What I Learned from Restarting my CLI Project Halfway through Project Week

Posted by Kristin Kraemer on July 14, 2019

Starting out on Project week I was beyond excited to put together my own gem. I attended the study group for class that week that went over set up, and thought I pretty much understood how to set it up and what to do. So I started coding, working on mimicking things I’d done in past labs dealing with classes and/or scraping. By the end of the first week I had written lots of code but … it wasn’t working.

At this point, I started looking at resources on learn and that our cohort lead had been kind enough to supply. I decided to re-start the project following along with a video that went through set up in detail.

From this, I learned two things- always use the resources available, and that the set up is really important. After successfully setting up my project, the methods I had written out in the first draft worked and I was able to re-use methods from my scraper class and class that created objects from the information scraped. Now, I’m taking a look at that first version I abandoned to see where the set up went wrong. I’m going to walk you through my process:

bin/run:

Original: has the shebang indicating the file should be interpreted as ruby requires the version file Instantiates an instance of the CLI class and calls on the “call” method require_relative the environment folder

Final: The only different is that it doesn’t require the version file.
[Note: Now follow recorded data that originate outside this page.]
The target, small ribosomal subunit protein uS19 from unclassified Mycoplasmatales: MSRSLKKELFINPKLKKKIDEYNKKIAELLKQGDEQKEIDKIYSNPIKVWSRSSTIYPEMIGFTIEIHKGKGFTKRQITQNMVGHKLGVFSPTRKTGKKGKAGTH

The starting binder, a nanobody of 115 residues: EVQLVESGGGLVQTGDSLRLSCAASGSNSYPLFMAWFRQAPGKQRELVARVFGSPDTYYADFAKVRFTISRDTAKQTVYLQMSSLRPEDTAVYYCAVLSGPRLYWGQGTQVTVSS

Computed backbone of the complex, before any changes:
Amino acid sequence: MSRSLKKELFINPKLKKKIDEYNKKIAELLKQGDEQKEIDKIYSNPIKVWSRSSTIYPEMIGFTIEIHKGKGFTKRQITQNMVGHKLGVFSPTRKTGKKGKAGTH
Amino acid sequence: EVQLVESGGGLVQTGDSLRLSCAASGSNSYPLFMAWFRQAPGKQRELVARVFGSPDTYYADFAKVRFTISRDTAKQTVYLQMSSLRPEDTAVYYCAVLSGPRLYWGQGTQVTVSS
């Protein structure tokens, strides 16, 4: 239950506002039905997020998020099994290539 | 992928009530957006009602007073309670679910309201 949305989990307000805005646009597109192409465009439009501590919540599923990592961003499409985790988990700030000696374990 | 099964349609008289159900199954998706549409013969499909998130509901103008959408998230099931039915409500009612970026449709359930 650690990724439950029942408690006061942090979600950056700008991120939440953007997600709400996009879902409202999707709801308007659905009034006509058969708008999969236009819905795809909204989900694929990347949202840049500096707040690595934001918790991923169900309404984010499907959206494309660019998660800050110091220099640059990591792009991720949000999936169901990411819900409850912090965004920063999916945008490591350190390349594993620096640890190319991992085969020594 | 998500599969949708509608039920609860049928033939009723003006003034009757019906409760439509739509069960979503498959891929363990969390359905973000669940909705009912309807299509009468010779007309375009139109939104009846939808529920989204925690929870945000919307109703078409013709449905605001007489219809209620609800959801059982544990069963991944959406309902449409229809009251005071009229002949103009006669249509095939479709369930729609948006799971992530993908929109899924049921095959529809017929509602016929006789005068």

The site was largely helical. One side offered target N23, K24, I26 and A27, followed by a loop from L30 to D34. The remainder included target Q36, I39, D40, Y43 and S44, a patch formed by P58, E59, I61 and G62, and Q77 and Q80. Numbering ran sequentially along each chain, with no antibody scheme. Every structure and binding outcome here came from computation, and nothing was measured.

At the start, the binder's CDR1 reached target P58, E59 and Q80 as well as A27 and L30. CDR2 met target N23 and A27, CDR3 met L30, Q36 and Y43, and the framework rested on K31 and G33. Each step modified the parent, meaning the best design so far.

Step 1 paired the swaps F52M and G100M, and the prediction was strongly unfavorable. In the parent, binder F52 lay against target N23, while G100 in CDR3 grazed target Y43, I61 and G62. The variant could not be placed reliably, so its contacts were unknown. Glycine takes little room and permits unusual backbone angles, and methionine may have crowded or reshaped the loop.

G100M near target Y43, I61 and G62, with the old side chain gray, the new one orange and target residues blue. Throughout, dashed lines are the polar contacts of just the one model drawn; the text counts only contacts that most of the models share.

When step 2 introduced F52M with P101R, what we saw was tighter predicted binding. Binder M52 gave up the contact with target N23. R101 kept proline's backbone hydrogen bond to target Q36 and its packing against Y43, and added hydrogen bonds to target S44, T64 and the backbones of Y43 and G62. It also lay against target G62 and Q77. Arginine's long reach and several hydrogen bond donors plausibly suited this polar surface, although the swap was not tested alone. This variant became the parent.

When I try to run the program by typing “bin/run” in terminal I get an error:

/usr/local/rvm/rubies/ruby-2.6.1/lib/ruby/site_ruby/2.6.0/rubygems/core_ext/kernel_require.rb:54:in `require': cannot load such file -- ../lib/cli/version.rb (LoadError)
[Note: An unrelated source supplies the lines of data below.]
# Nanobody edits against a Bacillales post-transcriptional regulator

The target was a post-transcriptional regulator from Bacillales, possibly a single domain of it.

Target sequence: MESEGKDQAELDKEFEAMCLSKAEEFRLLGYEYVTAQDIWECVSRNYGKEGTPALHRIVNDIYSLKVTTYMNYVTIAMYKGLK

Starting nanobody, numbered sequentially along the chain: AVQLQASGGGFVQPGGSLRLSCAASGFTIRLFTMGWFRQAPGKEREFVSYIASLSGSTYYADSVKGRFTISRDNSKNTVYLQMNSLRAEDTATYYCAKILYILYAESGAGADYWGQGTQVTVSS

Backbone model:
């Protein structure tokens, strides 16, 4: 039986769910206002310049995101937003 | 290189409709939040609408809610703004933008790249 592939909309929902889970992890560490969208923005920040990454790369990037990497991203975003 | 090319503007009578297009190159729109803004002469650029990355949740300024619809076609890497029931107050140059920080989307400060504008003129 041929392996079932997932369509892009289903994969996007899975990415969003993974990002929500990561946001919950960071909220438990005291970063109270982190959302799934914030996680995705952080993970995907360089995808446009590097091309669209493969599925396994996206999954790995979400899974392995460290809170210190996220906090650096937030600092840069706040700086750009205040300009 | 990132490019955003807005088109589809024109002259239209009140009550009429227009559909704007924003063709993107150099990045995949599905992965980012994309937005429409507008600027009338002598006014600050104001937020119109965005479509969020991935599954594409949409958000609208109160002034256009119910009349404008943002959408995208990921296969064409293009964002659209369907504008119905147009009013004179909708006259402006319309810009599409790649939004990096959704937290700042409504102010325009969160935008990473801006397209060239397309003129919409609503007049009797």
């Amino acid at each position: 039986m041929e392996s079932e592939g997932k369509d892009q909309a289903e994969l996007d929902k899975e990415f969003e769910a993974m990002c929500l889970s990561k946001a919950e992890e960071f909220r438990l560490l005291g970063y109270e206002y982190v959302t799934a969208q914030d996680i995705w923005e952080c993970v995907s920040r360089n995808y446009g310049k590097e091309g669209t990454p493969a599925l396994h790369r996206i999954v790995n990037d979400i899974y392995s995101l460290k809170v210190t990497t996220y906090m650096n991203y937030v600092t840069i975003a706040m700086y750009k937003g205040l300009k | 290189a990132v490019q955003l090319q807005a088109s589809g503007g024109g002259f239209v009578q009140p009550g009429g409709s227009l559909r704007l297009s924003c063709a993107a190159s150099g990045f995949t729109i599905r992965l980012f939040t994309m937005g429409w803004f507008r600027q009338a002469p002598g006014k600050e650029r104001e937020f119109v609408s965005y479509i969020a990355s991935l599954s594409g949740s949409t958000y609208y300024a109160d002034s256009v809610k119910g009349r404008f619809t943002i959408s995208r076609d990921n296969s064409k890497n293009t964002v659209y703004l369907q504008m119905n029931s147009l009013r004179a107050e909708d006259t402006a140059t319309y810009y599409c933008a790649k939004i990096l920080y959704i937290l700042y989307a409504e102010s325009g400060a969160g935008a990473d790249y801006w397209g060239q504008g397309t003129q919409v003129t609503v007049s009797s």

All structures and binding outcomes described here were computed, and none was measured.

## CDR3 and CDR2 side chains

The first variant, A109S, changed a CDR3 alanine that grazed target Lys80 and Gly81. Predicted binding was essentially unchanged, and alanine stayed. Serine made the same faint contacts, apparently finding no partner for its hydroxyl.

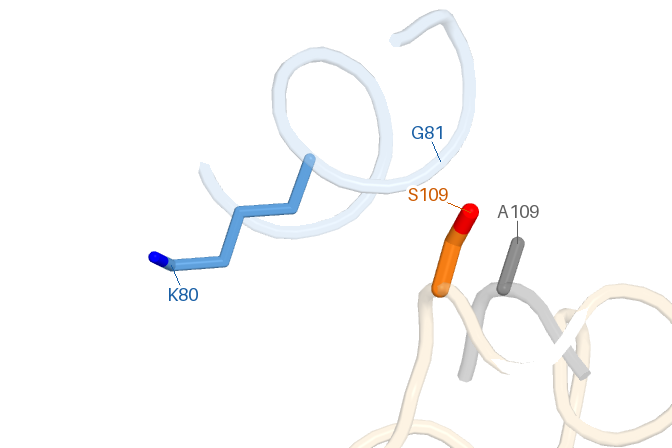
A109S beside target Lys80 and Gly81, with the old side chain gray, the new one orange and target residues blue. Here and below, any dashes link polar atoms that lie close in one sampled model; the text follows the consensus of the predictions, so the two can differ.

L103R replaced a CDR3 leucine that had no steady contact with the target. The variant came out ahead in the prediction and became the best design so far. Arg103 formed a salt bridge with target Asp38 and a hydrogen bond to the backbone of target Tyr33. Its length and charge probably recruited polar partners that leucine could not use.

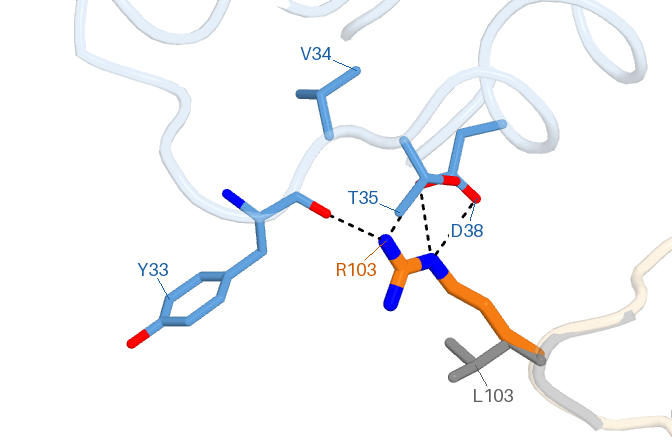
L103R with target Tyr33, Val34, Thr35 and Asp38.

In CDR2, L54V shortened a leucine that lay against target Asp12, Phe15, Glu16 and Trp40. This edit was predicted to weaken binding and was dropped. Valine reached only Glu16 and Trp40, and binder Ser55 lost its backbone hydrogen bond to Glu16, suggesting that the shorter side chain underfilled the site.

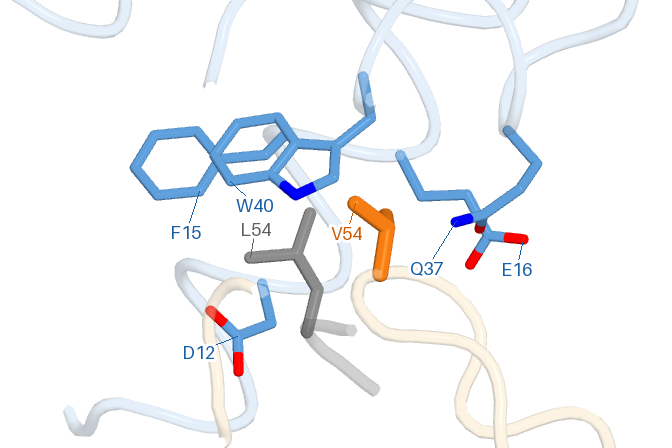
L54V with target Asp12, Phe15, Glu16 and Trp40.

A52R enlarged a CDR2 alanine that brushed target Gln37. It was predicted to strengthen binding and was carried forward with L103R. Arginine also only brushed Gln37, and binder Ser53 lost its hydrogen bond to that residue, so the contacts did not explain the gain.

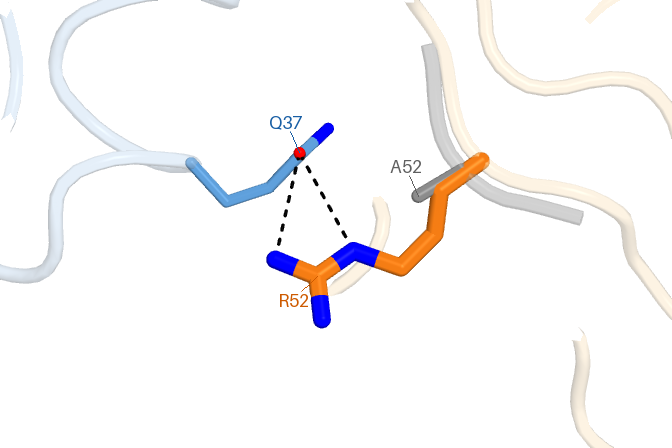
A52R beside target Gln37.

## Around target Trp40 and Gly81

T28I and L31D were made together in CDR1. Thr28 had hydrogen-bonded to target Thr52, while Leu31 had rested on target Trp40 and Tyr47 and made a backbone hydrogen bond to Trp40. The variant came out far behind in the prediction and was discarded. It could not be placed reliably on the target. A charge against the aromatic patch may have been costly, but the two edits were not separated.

I changed “require” to “require_relative” in the original.

My new error message indicates an unitialized constant “Horoscopes::CLI”.

Environment.rb: The environment folder is where things really start to get different. In my final version I require all other ruby gems, and have “require_relative” for all files in the environment folder. In the original, I have require relative for the version file, and the cli file.

Okay, so now I’m moving my “require ‘nokogiri’” and others into the environment folder of my original project, and using “require_relative” to require my scraper class, and zodiac sign class. I’m removing all those requirements from each of the individual cli.rb, scraper.rb and zodiacsign.rb files.

Still getting the same error message.

gemspec:

Missing from the Original, is the following:

spec.add_development_dependency "pry"
  
 spec.add_dependency "nokogiri"

The development dependency is useful for when the gem is being modifying, and the other dependency is needed for when the program is running. I’ve added in these dependencies to the Original.

Still no luck with the error message.

I decided to run “bundle install” after making these edits. I got these error messages:

[!] There was an error parsing `Gemfile`:
[!] There was an error while loading `cli.gemspec`: uninitialized constant CLI
Did you mean?  CGI. Bundler cannot continue.

Looks like I’m heading over to my Gemfile.

Gemfile:

In the Original, I have a lot more in my Gemfile. Here’s what is extra in the Gemfile:

require "open-uri"
require "nokogiri”
group: development do 
Gem ‘pry’
end’

Now I know that the dependencies are all in the gemspec file and required in the environment, so I’m going to remove them from the gemfile.

I’m still getting the same error message above. In like 8 of the Original gemspec file I have:

	spec.version  = CLI::VERSION

I look in the version folder. My module is named “Horoscopes”, not “CLI”. I’m changing “CLI” to “Horoscopes”, because the VERSION is indicated in that module.

“bundle install” will now run successfully.

But I’m still getting the same uninitialized constant error message.

I’m going back to the beginning and looking at bin/run. Earlier I had said the only difference was that the version file wasn’t required in the Original. That’s not technically true. The environment file appears first. I’m putting the environment file, where everything (all the files and required gems) is stored, ahead of where I’m instantiating an instance of my cli class. Now, my cli class was working.

Spending the time to go through all of this makes me realize how important the set up of a program is, and understanding the importance of what information is going in each file. Going through all this, it makes sense that the environment file has to come first sequentially. Without that by bin/run file doesn’t know about all of the classes and methods I’m trying to access. Writing out the scraper class, and the cli class is a lot more fun. But after this project I will never try to brush past intricacies of the gemspec file or the environment file again.